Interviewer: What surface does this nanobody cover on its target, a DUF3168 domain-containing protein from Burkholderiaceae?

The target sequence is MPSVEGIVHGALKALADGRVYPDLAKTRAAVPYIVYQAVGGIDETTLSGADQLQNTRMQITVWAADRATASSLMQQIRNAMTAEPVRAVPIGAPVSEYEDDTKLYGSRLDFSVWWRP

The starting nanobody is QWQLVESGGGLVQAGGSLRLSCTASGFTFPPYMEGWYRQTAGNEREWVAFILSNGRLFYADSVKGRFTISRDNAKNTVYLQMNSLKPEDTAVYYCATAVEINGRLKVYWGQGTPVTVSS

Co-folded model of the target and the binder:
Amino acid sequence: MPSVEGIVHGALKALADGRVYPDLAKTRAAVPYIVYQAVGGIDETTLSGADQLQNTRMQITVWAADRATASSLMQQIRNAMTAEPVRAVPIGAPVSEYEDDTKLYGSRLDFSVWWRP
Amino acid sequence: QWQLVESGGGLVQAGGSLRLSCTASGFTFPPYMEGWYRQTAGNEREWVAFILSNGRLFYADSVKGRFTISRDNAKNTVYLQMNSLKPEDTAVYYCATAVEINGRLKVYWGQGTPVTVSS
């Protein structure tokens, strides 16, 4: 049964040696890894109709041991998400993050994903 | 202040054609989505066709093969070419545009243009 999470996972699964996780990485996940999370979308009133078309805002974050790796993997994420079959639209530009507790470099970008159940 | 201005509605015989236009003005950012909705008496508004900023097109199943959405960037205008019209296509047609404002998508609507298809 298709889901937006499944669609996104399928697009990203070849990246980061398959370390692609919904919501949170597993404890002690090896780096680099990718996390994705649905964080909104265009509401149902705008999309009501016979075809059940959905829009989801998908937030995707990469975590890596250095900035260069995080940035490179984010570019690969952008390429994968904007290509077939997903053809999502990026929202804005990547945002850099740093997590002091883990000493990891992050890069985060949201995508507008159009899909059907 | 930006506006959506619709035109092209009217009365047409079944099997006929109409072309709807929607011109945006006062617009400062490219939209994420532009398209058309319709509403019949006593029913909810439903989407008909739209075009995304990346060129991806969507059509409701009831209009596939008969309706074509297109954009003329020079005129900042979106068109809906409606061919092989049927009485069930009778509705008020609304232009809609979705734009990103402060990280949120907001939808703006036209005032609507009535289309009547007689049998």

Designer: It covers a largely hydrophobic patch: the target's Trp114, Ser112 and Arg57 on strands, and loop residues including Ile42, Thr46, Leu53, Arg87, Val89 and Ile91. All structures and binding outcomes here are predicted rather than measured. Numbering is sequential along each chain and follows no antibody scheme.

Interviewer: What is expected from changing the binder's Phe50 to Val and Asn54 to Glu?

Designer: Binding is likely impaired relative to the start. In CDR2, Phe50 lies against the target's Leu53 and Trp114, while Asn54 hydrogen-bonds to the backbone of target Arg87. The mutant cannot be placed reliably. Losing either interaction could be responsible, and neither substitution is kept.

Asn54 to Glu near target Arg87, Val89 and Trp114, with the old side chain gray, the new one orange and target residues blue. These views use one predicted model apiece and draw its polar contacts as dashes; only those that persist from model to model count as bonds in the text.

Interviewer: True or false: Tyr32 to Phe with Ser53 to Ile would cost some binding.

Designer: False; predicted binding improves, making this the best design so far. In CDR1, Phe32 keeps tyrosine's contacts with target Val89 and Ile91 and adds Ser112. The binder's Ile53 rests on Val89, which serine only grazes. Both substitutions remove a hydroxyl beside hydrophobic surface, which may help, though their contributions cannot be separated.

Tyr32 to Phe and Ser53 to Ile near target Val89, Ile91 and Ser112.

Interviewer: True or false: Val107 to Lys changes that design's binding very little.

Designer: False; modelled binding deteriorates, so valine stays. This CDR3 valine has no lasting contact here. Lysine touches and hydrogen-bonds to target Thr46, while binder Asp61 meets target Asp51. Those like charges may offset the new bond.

> [Exercise requirements] All lines of the records above that carry the word "Amino" should be listed.

> [Response]
Amino acid sequence: MPSVEGIVHGALKALADGRVYPDLAKTRAAVPYIVYQAVGGIDETTLSGADQLQNTRMQITVWAADRATASSLMQQIRNAMTAEPVRAVPIGAPVSEYEDDTKLYGSRLDFSVWWRP
Amino acid sequence: QWQLVESGGGLVQAGGSLRLSCTASGFTFPPYMEGWYRQTAGNEREWVAFILSNGRLFYADSVKGRFTISRDNAKNTVYLQMNSLKPEDTAVYYCATAVEINGRLKVYWGQGTPVTVSS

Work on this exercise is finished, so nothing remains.